McConnell makes it official that, at least for now, he’s giving up on BCRA:
Senator Mitch McConnell, the Republican leader, conceded Monday night that “the effort to repeal and immediately replace the failure of Obamacare will not be successful.” He outlined plans to vote now on a measure to repeal the Affordable Care Act, with it taking effect later. That has almost no chance to pass, however, since it could leave millions without insurance and leave insurance markets in turmoil.
But President Trump was not ready to give up. He immediately took to Twitter to say: “Republicans should just REPEAL failing ObamaCare now & work on a new Healthcare Plan that will start from a clean slate. Dems will join in!”
Evidently, this is enormously unlikely to work. It’s worth considering that a repeal bill that could pass under the Byrd Rule (i.e. a repeal of the Medicaid expansion and the tax credits but not the regulations) would be far worse than BCRA:
Its findings aren’t pretty. CBO estimates that, compared to what’s already projected to happen under current law:
-
18 million more people would become uninsured in the first full year after the bill’s enactment — rising to 32 million more people by 2026;
-
premiums in the individual insurance marketplaces would soar — they’d go up 20 to 25 percent above currently projected increases in the first full year after repeal, and “would about double by 2026”;
-
and access to coverage on the individual markets would plummet — about half of the US population would live in areas “that would have no insurer participating” in the individual market, CBO projects.
If McConnell brings this to a vote it would almost certainly be to call the bluffs of Trump and the recalitrant senators; it’s very hard to see this passing if BCRA couldn’t. The only thing that gives me pause about BCRA is that except for Collins the bullshit-moderate is remaining silent. Until there are at least two nays from Capito/Heller/Portman/Murkowski/Flake, the possibility of an AHCA ressurection (as Erik implies below) is there. Not very strong, but there.

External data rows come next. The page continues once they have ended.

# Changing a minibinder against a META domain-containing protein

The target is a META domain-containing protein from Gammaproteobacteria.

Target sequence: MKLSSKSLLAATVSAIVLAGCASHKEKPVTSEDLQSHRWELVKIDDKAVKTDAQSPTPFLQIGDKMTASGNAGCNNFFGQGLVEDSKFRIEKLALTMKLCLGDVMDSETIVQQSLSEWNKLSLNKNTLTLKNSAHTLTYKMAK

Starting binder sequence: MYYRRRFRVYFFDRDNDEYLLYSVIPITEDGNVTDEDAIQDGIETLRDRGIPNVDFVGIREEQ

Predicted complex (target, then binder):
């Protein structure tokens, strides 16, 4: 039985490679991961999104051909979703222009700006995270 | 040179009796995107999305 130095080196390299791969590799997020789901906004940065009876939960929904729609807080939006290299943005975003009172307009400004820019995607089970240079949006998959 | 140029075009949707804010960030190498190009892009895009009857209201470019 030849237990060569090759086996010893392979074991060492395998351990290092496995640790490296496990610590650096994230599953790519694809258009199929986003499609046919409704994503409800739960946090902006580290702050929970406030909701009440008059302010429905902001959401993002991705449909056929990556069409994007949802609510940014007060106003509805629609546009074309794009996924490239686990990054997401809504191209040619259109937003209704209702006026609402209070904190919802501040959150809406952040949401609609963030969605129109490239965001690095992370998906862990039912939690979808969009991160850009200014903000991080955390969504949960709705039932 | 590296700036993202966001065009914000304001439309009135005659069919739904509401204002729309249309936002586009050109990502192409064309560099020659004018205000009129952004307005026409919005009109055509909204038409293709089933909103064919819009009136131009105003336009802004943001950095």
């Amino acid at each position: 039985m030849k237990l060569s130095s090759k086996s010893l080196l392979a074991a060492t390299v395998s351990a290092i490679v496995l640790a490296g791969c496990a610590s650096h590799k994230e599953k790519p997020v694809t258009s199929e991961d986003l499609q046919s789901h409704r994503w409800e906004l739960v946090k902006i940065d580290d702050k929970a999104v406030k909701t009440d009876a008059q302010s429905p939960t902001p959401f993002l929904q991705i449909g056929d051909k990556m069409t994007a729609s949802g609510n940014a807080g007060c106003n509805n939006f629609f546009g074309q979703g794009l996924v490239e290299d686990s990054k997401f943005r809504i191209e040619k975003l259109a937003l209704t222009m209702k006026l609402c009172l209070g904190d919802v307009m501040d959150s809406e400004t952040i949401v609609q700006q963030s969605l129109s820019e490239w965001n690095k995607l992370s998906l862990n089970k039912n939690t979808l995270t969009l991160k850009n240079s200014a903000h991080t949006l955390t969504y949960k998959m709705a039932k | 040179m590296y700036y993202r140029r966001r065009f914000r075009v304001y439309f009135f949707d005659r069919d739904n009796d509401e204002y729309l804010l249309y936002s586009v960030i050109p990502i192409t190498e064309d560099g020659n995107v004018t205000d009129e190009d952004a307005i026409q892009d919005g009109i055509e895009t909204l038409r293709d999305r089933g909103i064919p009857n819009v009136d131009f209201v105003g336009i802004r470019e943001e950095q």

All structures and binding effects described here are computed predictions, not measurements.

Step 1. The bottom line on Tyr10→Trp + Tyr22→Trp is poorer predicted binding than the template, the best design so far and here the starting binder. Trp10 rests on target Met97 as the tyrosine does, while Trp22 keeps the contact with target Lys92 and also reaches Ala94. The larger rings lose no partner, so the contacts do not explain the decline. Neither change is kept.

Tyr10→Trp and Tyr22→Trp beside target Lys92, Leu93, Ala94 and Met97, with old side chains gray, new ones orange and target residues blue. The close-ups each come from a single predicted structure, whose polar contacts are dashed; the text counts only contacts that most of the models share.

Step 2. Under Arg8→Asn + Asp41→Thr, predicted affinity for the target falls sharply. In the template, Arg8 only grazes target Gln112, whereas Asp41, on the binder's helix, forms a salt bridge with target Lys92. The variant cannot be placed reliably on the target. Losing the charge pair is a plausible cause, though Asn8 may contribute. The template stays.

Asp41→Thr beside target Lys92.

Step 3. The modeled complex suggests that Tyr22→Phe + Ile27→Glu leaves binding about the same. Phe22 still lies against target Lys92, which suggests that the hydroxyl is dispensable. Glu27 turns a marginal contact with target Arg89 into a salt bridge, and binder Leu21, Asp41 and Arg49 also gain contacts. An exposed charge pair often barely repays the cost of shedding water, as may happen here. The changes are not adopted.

It also should be obvious that the stalling of the BCRA is not part of some masterful 11th-dimensional chess strategy to guarantee the failure of an unpopular bill. If that was the case, they just would have let the AHCA drop after it was pulled the first time — nobody gets primaried based on a vote that doesn’t happen. Republicans wanted to gut the ACA, and McConnell was playing to win all the way. They’re now likely to fail this Congress, but major healthcare policy changes are an extremely hard lift. They came a lot closer than, say, Bush did to gutting Social Security, and they’re not going to give up on the goal. The fight will continue — but an important battle was won tonight, and countless Americans who made their voices heard deserve a lot of credit.